Exercise requirements: Please filter the listing below and copy out the lines that hold "against".

Records to use:
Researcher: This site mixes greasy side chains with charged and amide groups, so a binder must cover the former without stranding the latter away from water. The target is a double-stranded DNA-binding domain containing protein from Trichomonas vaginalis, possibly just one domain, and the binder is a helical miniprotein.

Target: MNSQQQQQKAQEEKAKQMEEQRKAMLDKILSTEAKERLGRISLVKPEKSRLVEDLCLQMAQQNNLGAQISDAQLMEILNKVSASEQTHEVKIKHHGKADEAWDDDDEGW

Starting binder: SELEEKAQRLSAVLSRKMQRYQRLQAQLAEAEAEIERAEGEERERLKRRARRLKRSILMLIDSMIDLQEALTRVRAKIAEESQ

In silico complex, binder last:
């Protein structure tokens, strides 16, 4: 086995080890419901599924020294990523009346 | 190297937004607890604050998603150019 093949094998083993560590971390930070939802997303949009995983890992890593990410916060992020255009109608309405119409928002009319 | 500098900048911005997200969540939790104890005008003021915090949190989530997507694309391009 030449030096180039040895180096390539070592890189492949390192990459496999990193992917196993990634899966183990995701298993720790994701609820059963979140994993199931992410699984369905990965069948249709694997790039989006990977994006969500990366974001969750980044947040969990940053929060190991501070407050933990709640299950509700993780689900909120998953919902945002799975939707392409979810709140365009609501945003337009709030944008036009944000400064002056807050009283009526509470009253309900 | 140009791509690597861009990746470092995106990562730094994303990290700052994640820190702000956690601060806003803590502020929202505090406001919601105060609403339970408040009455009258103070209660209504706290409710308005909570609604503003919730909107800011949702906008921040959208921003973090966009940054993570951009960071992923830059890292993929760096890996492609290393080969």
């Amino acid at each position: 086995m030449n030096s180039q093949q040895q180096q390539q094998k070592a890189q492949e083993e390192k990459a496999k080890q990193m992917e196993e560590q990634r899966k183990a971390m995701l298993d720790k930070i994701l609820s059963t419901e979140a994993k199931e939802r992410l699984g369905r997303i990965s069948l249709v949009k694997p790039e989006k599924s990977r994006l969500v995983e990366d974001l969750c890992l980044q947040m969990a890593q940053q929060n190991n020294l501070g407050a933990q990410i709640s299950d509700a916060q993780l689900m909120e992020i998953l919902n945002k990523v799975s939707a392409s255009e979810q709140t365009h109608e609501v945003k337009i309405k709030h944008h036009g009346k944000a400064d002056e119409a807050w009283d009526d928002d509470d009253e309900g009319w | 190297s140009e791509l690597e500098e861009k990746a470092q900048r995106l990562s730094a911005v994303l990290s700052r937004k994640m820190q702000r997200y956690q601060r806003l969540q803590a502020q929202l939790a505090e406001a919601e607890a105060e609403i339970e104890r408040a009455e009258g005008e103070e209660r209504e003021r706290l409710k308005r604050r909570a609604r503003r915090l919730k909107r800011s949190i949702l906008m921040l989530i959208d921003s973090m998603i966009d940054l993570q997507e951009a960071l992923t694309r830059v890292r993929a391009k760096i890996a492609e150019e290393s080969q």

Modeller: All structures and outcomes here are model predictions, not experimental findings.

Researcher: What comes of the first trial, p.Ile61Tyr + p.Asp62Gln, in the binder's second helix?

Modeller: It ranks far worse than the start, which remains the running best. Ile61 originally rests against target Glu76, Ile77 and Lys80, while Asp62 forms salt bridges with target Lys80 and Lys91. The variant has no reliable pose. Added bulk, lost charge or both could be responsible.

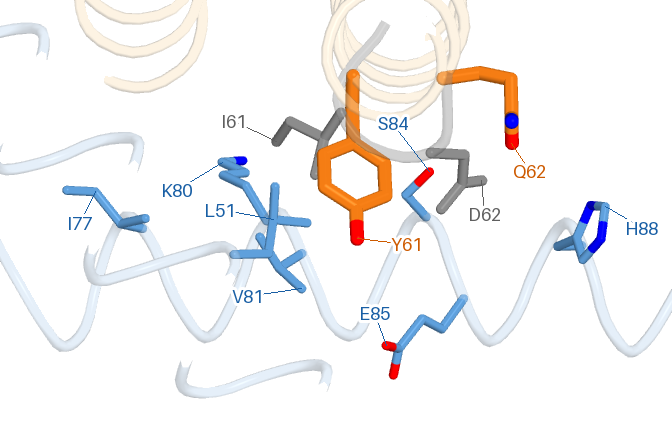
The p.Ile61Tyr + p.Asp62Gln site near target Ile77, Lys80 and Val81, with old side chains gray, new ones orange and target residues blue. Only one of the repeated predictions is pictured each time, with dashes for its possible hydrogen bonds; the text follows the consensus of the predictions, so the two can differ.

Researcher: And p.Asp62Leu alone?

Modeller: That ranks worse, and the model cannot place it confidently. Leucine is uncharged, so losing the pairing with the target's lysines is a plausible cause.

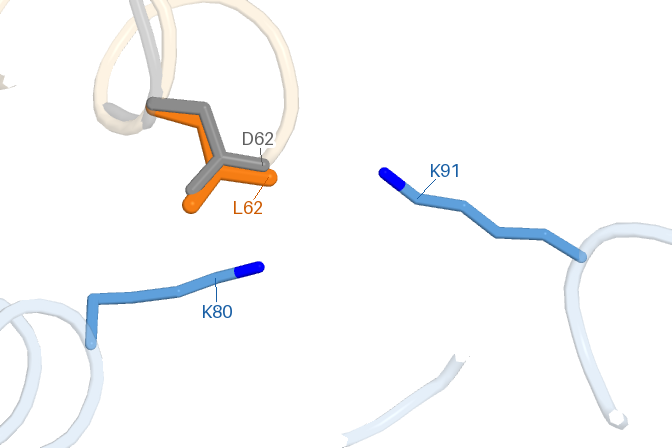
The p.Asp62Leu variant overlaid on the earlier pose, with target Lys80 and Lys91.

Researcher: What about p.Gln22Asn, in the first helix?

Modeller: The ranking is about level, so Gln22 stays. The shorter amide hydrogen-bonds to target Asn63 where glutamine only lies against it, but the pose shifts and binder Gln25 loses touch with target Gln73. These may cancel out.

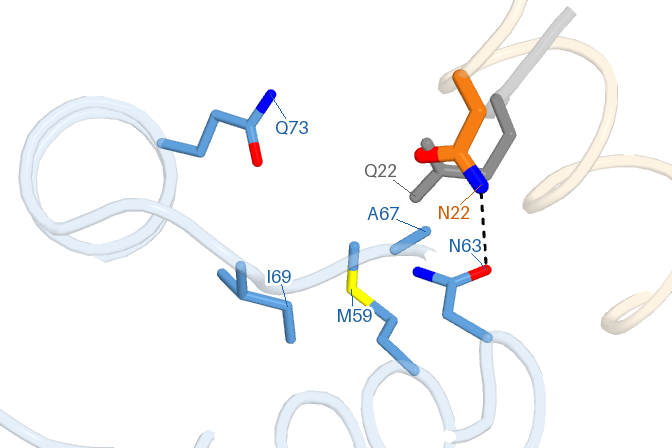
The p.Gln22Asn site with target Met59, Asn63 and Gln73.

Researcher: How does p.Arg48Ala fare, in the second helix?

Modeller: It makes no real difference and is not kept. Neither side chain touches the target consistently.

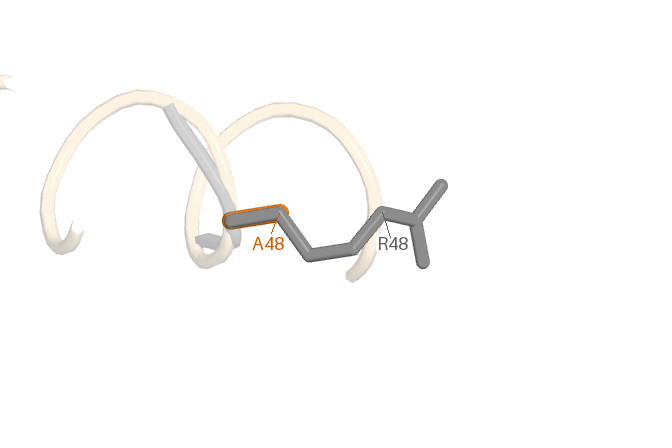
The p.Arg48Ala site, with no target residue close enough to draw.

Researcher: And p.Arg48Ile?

Response area:
Modeller: It ranks far worse than the start, which remains the running best. Ile61 originally rests against target Glu76, Ile77 and Lys80, while Asp62 forms salt bridges with target Lys80 and Lys91. The variant has no reliable pose. Added bulk, lost charge or both could be responsible.
Modeller: The ranking is about level, so Gln22 stays. The shorter amide hydrogen-bonds to target Asn63 where glutamine only lies against it, but the pose shifts and binder Gln25 loses touch with target Gln73. These may cancel out.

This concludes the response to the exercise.